### Task to carry out
A complete answer lists every line of the entries below where the string "helix" appears.

### Information shown
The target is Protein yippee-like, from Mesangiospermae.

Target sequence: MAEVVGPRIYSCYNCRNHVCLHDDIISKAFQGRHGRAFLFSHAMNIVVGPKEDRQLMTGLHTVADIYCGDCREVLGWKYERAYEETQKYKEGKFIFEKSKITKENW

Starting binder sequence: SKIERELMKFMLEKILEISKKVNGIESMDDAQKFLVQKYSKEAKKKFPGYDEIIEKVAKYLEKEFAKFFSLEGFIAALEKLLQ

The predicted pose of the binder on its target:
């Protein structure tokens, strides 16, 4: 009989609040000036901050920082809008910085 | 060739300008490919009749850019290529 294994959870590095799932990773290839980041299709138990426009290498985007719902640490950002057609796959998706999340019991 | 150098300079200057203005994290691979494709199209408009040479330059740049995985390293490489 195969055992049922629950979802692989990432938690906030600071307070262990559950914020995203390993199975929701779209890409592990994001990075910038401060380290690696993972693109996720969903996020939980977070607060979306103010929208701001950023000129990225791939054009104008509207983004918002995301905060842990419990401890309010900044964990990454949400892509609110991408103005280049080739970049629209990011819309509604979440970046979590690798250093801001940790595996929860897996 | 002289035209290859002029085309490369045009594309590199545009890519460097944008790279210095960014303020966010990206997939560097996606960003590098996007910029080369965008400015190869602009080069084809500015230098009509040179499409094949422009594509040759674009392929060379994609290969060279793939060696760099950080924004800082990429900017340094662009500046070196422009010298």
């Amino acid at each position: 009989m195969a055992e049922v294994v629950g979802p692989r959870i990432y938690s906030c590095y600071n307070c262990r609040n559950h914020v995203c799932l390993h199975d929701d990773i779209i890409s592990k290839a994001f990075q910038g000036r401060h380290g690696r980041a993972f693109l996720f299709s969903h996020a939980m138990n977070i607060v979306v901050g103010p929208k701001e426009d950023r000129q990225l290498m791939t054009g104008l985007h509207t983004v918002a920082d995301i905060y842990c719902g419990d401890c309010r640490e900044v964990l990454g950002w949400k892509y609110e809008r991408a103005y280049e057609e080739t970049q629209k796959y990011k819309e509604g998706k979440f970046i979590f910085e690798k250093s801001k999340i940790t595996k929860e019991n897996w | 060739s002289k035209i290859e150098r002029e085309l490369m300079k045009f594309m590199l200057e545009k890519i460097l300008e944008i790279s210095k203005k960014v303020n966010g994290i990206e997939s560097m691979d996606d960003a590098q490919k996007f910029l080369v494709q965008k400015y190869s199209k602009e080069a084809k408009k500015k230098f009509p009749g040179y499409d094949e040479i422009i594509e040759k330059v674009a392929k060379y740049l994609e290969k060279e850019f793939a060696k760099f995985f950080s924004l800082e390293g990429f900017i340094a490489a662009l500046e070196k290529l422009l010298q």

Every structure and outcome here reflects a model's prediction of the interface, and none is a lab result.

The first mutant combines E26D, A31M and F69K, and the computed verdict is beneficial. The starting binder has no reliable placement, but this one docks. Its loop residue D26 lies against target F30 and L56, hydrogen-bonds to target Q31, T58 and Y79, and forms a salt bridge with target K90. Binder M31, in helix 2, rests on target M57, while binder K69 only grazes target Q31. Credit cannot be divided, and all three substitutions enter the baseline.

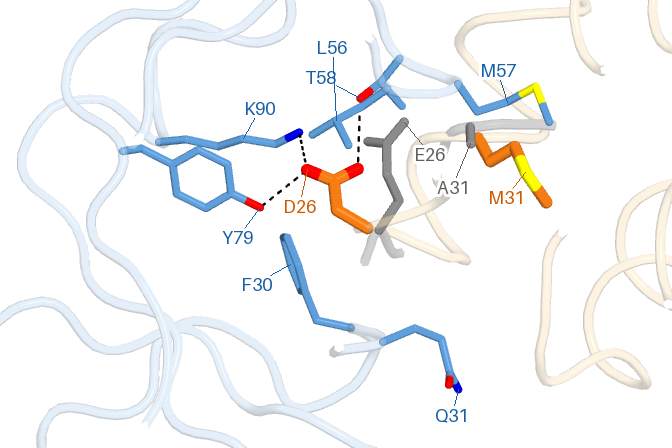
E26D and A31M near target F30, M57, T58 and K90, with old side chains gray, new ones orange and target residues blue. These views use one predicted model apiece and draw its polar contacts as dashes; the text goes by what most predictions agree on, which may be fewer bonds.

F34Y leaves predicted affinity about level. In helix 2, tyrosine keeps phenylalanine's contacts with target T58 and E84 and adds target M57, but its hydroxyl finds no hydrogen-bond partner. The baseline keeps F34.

### Reply
The first mutant combines E26D, A31M and F69K, and the computed verdict is beneficial. The starting binder has no reliable placement, but this one docks. Its loop residue D26 lies against target F30 and L56, hydrogen-bonds to target Q31, T58 and Y79, and forms a salt bridge with target K90. Binder M31, in helix 2, rests on target M57, while binder K69 only grazes target Q31. Credit cannot be divided, and all three substitutions enter the baseline.
F34Y leaves predicted affinity about level. In helix 2, tyrosine keeps phenylalanine's contacts with target T58 and E84 and adds target M57, but its hydroxyl finds no hydrogen-bond partner. The baseline keeps F34.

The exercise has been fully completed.